The principles include the promotion of participation by Kenyans in the sustainable development and protection of the economy, transparency and accountability, efficiency and sustainability, and cost-effectiveness and value for public resources.

"The Privatisation Act 2023 requires that before a strategic State Corporation, such as the Kenya Pipeline Company, is privatised, there must be a comprehensive cost-benefit analysis, an independent valuation, a feasibility study, and public consultations with full disclosure of relevant information," says Mr Mutoro in the court papers.

He adds: "The Energy Act 2019, read with Article 238 of the Constitution and the National Security Council Act 2012, requires that a national security impact assessment be undertaken in respect of petroleum infrastructure classified as critical national infrastructure".

Since KPC’s infrastructure directly underpins petroleum supply and pricing in the country, Cofek argues that the privatisation of KPC may have an impact on fuel consumers.

"Privatising a controlling stake without price stability safeguards or a demonstrated plan to protect supply reliability threatens to impair consumers’ rights to goods and services of reasonable quality and to information necessary for their benefit," Cofek says.

The petition alleges that the National Assembly has failed in its constitutional role to exercise oversight over the Executive and to approve any proposed privatisation plans.

The lobby group wants the government to be compelled to disclose and deposit in court certified copies of all reports, valuations, memoranda, approvals, minutes, and correspondence relating to the proposed privatisation of the Kenya Pipeline Company Limited.

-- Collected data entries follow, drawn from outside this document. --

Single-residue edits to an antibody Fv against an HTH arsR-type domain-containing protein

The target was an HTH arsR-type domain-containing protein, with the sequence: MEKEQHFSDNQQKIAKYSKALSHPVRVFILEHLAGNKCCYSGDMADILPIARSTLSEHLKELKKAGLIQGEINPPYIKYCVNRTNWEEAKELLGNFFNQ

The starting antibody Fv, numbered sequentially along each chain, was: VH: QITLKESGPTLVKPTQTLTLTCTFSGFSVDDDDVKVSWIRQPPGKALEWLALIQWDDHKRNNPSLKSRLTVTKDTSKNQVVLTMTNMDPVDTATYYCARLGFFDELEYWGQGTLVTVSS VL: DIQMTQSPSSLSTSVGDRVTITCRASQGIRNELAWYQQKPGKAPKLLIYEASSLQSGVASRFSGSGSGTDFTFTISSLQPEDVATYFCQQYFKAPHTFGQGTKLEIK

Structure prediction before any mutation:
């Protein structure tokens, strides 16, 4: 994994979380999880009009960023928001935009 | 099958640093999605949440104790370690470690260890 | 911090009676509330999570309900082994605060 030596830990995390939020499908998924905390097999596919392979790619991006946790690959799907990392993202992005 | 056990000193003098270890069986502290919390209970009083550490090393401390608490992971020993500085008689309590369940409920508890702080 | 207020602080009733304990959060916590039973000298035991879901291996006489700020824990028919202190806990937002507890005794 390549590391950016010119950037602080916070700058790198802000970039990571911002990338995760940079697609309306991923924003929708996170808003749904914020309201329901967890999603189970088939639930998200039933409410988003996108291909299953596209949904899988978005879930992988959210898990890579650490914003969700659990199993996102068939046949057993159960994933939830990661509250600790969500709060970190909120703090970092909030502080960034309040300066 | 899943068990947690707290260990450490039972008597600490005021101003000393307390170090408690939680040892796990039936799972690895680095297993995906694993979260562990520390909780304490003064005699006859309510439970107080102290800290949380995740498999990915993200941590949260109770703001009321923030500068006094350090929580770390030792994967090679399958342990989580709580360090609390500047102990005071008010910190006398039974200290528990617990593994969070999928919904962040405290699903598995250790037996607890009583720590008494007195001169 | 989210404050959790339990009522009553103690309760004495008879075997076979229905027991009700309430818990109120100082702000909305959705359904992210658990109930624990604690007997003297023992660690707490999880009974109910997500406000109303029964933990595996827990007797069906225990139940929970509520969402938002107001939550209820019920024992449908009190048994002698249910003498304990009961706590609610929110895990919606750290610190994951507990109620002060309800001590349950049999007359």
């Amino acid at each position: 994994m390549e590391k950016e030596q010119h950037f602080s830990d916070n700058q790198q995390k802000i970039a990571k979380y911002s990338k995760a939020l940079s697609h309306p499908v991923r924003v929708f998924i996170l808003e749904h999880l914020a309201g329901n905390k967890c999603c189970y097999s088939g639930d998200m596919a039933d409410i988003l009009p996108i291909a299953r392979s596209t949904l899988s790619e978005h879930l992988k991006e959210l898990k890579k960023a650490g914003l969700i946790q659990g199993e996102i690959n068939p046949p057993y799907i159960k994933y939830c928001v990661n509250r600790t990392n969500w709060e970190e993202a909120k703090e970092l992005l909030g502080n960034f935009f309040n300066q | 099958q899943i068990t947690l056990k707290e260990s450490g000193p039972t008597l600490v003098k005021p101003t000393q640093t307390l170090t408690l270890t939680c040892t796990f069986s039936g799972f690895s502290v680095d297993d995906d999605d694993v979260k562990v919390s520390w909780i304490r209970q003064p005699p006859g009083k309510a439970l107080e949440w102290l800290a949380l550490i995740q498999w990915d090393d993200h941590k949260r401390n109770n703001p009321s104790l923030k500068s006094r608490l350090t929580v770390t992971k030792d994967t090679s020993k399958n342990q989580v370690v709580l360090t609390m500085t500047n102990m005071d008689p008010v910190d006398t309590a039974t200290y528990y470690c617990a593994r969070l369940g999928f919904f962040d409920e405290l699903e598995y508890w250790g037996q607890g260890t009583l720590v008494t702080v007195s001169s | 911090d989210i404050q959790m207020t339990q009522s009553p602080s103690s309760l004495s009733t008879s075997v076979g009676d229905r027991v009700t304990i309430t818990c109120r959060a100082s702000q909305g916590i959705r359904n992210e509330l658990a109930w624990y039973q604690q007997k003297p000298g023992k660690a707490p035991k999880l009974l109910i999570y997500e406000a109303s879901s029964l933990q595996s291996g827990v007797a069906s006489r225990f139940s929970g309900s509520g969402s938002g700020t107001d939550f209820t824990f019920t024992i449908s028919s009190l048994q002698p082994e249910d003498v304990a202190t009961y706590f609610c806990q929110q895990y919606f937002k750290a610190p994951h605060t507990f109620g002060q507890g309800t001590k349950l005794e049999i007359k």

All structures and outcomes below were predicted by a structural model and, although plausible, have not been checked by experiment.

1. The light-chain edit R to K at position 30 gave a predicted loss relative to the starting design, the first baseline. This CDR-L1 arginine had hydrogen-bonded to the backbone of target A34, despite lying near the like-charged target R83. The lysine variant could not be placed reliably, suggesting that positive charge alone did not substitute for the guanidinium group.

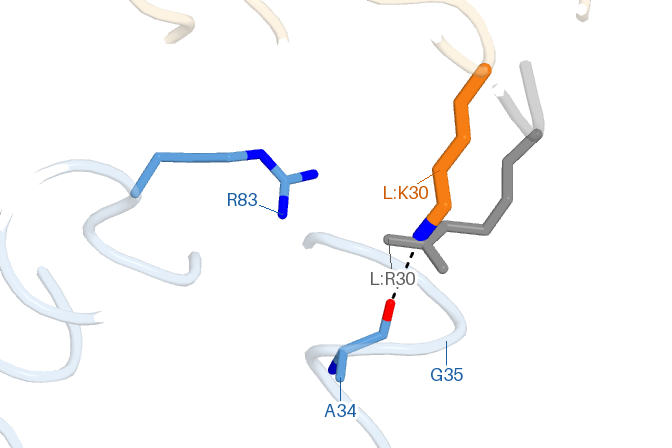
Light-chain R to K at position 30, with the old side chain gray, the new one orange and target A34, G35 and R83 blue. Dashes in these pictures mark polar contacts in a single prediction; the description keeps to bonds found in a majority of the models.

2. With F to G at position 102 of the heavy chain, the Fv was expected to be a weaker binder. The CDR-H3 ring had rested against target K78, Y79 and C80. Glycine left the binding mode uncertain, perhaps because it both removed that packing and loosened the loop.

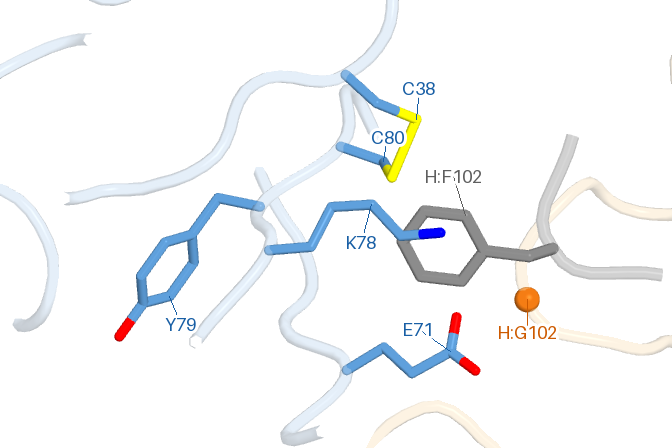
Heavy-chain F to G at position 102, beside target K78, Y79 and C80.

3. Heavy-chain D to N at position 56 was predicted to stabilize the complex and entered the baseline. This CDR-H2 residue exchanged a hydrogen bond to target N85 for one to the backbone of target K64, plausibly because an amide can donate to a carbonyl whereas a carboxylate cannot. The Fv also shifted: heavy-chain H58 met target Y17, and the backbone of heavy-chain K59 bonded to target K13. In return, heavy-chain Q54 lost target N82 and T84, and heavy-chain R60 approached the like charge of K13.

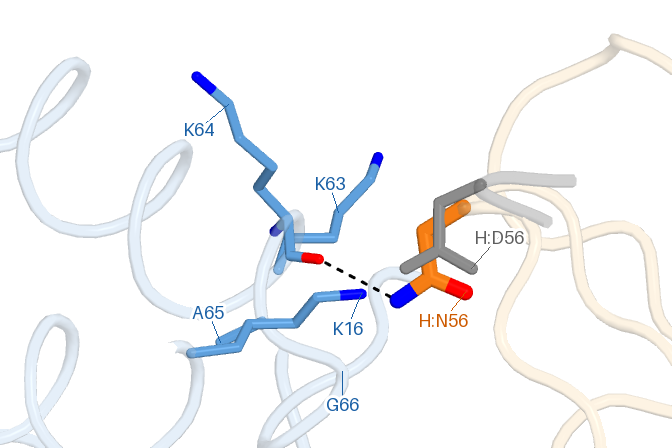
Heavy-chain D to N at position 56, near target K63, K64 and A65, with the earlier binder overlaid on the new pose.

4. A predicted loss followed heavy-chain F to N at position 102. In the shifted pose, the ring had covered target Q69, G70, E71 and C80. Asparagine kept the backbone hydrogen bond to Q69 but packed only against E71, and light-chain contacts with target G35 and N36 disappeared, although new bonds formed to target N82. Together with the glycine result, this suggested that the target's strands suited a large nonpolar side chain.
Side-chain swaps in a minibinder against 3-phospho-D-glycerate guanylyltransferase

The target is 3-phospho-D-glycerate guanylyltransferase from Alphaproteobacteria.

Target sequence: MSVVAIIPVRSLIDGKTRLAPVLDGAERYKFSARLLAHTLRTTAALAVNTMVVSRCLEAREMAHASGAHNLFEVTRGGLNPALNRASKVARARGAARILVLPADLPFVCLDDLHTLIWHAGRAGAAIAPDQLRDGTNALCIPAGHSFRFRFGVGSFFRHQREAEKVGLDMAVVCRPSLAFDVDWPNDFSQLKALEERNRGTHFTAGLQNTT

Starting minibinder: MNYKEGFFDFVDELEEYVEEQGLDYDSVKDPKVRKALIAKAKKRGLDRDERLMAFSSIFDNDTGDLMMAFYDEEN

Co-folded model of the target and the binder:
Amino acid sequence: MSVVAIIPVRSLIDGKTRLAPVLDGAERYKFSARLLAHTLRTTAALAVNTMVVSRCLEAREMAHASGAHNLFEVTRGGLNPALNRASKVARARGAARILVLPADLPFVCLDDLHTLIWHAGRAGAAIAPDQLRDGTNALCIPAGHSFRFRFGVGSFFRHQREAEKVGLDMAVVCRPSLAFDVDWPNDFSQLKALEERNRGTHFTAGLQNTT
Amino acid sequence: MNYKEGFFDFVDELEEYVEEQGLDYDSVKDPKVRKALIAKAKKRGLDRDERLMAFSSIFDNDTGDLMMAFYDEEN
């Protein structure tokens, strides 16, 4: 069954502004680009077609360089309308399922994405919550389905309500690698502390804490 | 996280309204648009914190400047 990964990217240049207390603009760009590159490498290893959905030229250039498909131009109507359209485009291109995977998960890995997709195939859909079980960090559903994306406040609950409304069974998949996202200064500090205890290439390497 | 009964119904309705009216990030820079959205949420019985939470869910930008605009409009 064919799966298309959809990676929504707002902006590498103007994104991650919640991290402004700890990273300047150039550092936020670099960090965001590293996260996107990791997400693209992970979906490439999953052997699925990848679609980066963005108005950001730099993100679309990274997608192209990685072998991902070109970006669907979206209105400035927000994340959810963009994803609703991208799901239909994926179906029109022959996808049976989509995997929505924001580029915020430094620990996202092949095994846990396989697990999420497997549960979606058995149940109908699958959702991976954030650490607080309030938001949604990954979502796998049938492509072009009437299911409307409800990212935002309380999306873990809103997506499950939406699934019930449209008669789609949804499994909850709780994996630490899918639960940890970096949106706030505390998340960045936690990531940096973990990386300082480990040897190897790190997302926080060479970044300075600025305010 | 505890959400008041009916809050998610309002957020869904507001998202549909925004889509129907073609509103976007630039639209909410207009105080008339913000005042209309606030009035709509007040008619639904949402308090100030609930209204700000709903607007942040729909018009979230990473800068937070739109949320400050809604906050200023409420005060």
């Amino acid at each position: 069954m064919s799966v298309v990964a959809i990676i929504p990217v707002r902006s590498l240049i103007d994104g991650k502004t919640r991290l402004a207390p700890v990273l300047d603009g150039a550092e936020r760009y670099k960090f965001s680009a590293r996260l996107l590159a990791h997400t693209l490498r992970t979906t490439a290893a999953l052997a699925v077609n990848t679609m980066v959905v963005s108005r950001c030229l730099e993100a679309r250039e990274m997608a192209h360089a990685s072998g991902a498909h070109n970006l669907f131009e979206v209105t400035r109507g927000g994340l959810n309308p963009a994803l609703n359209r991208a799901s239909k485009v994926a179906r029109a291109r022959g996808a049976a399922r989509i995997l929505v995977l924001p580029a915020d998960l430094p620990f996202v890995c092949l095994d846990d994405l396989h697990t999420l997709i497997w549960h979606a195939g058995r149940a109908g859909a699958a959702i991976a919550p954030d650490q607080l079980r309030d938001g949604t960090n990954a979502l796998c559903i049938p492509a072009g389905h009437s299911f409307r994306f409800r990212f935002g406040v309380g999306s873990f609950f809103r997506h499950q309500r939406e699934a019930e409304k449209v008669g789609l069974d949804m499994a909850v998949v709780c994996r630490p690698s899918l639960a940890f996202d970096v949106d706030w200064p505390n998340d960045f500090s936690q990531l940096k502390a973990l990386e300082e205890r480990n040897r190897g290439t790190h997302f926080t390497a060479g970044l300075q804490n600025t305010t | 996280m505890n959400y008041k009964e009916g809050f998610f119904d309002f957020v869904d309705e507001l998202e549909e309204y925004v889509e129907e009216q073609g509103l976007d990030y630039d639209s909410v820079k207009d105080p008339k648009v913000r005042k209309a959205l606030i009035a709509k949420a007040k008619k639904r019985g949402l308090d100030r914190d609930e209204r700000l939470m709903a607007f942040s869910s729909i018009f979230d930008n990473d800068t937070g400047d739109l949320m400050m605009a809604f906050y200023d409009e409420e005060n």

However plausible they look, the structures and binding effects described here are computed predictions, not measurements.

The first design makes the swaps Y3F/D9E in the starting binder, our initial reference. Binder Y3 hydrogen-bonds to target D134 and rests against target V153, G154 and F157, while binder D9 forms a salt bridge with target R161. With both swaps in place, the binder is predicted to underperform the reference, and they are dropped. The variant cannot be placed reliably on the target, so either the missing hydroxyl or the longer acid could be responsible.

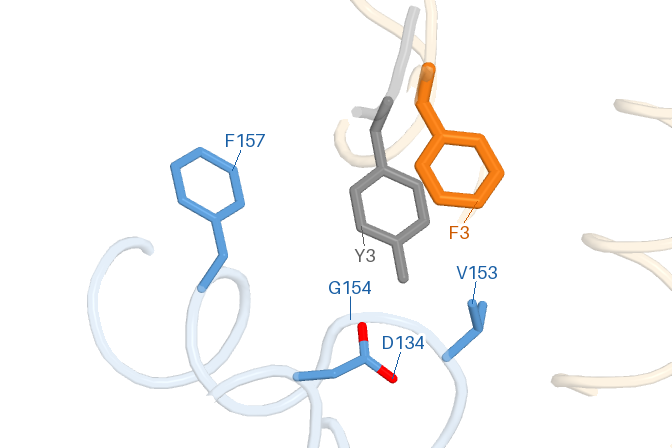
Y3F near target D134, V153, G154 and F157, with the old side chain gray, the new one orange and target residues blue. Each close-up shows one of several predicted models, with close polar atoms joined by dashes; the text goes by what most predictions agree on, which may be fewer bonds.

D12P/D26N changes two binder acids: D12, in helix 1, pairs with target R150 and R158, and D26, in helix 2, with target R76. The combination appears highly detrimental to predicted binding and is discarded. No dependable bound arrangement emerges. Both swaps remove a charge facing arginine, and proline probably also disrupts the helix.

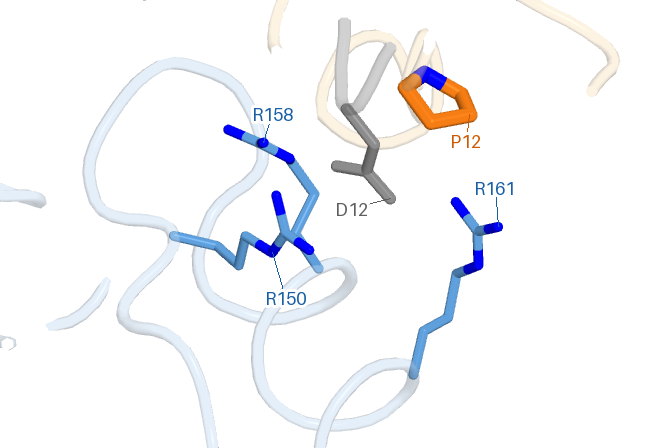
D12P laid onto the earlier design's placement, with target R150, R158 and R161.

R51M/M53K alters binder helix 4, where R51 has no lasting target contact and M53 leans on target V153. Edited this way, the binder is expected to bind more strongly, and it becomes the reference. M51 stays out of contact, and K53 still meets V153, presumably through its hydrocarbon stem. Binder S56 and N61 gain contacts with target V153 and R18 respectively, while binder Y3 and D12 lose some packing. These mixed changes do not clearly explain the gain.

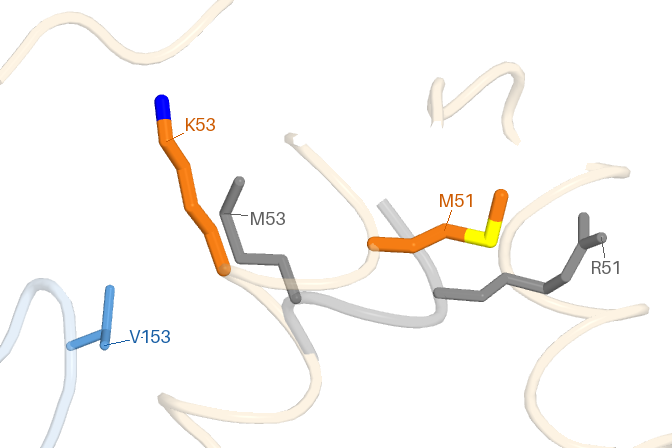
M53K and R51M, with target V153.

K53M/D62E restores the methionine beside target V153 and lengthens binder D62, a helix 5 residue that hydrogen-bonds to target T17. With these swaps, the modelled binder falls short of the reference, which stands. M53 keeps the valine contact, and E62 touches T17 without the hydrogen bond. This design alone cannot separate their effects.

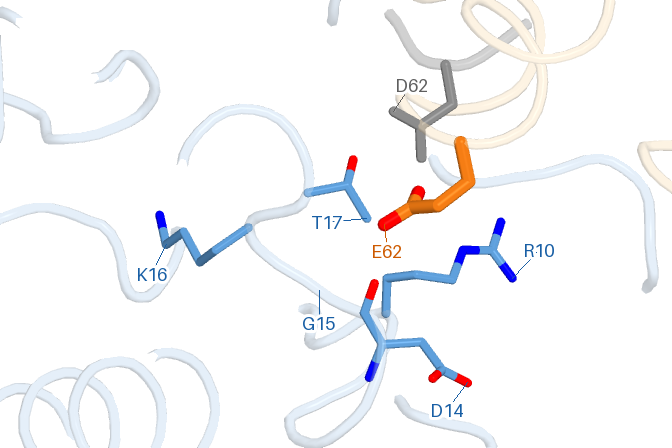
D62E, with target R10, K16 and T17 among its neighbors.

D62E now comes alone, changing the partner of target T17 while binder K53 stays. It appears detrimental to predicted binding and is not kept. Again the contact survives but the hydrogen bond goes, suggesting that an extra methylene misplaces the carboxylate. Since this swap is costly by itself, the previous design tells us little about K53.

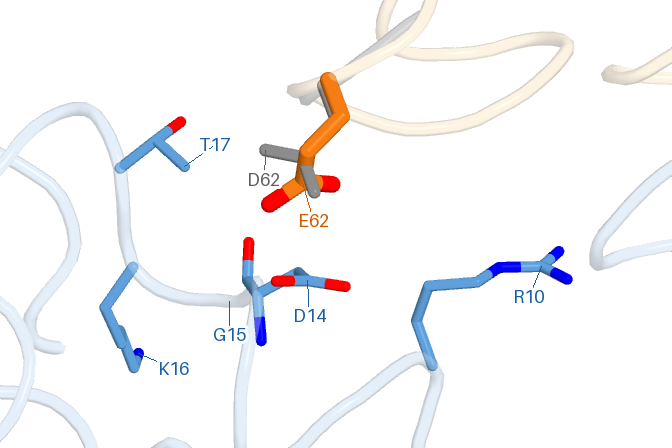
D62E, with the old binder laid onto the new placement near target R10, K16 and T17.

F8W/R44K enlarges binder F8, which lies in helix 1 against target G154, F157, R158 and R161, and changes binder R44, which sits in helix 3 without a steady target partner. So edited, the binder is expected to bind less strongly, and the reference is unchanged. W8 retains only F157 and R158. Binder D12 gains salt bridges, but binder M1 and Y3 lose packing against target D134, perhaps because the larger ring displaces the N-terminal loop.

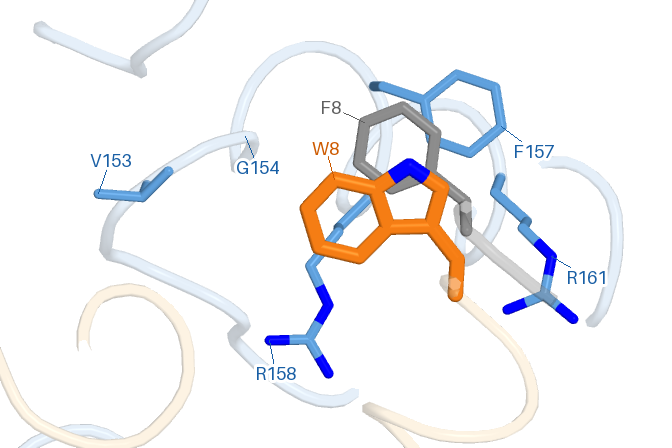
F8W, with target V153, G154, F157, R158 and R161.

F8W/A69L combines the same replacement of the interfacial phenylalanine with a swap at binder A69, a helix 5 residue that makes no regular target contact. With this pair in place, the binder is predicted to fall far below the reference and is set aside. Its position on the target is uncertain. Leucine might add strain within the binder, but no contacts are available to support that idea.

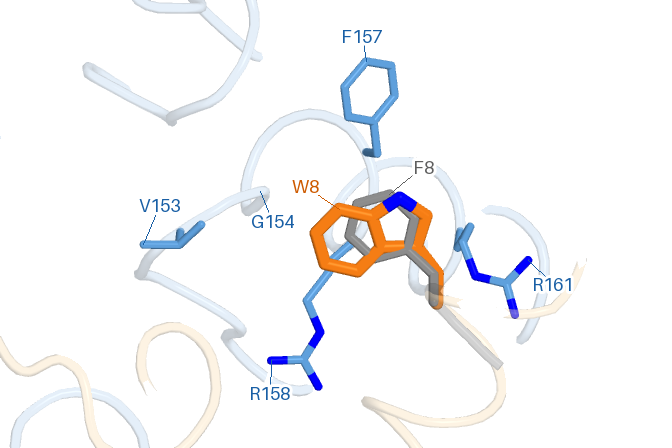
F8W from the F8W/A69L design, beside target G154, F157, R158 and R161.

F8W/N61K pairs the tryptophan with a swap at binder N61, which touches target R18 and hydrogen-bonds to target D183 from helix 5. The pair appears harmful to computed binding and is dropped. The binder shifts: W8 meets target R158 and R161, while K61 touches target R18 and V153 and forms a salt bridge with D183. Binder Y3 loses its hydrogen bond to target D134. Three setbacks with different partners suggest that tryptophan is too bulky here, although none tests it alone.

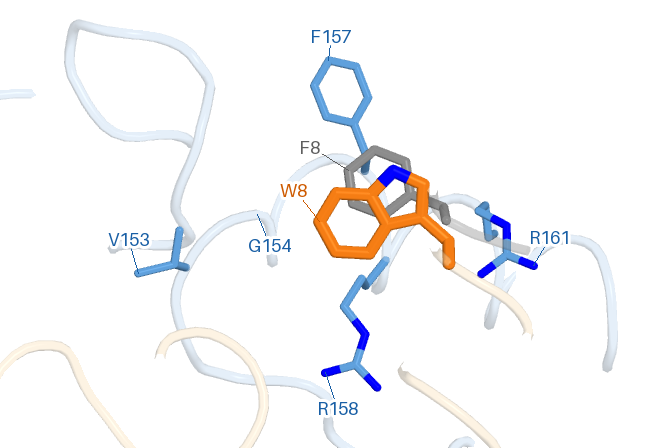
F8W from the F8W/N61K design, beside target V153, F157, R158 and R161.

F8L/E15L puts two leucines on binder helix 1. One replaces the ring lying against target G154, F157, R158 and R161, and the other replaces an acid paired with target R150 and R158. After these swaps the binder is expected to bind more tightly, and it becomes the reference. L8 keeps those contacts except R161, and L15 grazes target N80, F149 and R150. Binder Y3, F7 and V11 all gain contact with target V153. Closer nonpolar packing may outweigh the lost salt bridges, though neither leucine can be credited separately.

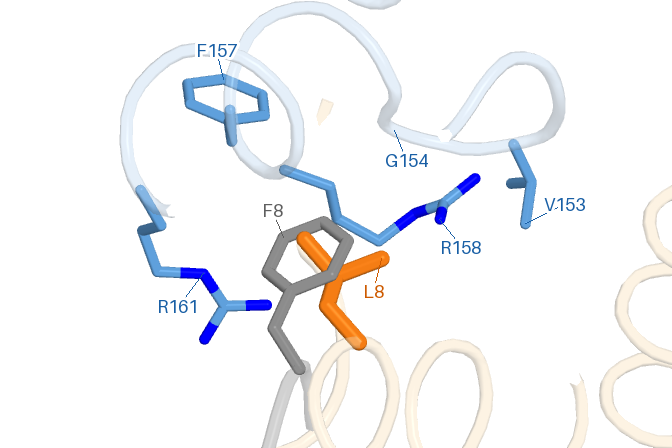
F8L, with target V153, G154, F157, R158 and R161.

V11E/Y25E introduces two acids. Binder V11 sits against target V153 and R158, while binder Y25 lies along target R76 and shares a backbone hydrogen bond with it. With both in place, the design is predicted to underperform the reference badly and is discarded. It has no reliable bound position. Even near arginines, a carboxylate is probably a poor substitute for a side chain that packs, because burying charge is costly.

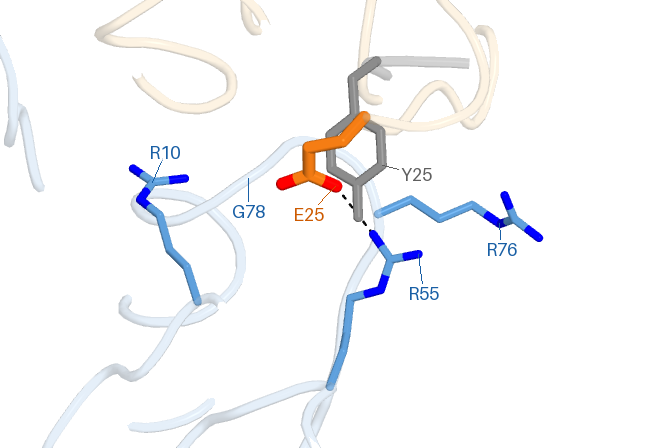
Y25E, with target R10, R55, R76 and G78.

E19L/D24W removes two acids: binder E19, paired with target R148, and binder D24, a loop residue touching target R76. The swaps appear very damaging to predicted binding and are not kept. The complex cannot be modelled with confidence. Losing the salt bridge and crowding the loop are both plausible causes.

Also sought is the public disclosure of cost-benefit and fiscal impact analysis, options appraisal papers, national security impact assessment, governance reform plan, and all resolutions authorising the transaction.

Additionally, the petitioners have applied for an order that any capital markets transaction involving KPC be limited to a non-controlling minority listing after the public sought disclosures and after an independent valuation verified by CMA-approved experts.

Justice Bahati Mwamuye directed the CS National Treasury, together with the other respondents and interested parties, to file their responses to the case by August 22, 2025, and fixed the hearing date on September 5, 2025.